**Task requirements**
Please state how many lines of the records below contain the word "carrier". Give the number and nothing else.

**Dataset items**
◇ ◇ ◇ ◇ ◇

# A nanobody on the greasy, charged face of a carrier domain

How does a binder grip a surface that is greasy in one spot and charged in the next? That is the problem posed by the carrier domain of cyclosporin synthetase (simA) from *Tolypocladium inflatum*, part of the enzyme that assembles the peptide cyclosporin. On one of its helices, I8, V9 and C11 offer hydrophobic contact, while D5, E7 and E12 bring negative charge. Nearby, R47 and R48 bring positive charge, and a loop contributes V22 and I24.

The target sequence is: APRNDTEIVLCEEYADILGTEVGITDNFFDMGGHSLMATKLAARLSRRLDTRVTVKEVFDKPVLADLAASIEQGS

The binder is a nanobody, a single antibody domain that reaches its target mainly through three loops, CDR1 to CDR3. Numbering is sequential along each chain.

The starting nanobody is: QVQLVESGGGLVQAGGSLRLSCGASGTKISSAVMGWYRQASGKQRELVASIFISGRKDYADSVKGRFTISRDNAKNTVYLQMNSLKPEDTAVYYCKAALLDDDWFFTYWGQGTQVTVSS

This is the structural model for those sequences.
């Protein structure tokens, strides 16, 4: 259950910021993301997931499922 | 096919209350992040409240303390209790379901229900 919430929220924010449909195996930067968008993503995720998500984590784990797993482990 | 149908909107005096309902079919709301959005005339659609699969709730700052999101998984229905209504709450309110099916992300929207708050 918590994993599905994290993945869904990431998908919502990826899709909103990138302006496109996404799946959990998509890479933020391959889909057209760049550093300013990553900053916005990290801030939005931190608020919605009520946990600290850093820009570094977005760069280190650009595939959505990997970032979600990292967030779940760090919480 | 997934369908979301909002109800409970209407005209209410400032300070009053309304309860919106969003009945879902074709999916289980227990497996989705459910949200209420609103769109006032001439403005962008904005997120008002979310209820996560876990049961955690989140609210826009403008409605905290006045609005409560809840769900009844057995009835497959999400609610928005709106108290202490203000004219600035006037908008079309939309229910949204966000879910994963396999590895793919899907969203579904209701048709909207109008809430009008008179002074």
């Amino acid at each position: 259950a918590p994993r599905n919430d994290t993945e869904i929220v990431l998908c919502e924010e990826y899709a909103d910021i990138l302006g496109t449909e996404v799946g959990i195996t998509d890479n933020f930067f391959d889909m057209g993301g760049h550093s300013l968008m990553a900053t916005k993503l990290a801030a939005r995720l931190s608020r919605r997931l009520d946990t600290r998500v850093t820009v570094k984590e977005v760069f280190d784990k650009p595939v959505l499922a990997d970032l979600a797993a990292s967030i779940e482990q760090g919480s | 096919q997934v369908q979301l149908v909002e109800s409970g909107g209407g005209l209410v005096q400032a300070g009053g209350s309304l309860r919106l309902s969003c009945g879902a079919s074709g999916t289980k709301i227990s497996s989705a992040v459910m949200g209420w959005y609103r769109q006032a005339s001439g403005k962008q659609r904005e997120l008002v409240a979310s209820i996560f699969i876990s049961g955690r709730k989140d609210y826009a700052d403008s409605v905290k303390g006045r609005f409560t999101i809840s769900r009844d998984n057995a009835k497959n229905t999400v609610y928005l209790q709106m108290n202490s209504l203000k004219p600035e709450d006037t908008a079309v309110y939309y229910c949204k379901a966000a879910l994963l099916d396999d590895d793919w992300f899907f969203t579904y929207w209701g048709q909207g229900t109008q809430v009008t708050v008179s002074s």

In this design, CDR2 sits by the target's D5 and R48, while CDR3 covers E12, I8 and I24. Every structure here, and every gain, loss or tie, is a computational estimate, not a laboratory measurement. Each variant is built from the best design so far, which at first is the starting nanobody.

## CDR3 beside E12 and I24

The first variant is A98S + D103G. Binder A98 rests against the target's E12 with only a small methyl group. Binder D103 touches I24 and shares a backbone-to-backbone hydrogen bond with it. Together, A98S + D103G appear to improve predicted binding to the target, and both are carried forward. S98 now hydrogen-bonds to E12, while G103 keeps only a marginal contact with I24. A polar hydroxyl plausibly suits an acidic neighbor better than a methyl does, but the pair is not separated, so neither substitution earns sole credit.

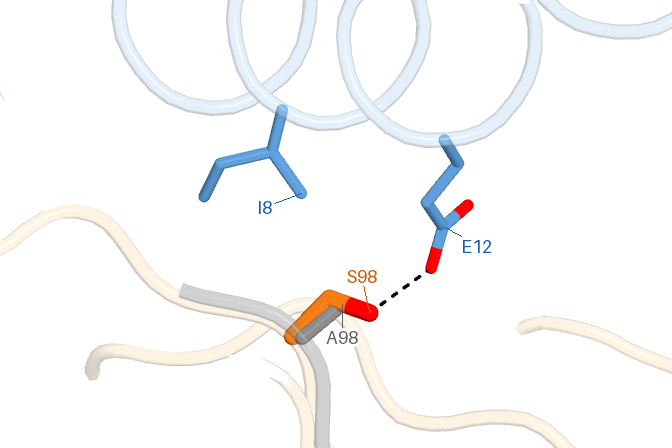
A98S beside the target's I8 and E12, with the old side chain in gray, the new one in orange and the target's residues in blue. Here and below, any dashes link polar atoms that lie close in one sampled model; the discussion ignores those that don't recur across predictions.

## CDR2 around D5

◇ ◇ ◇ ◇ ◇

**Response to the task**
2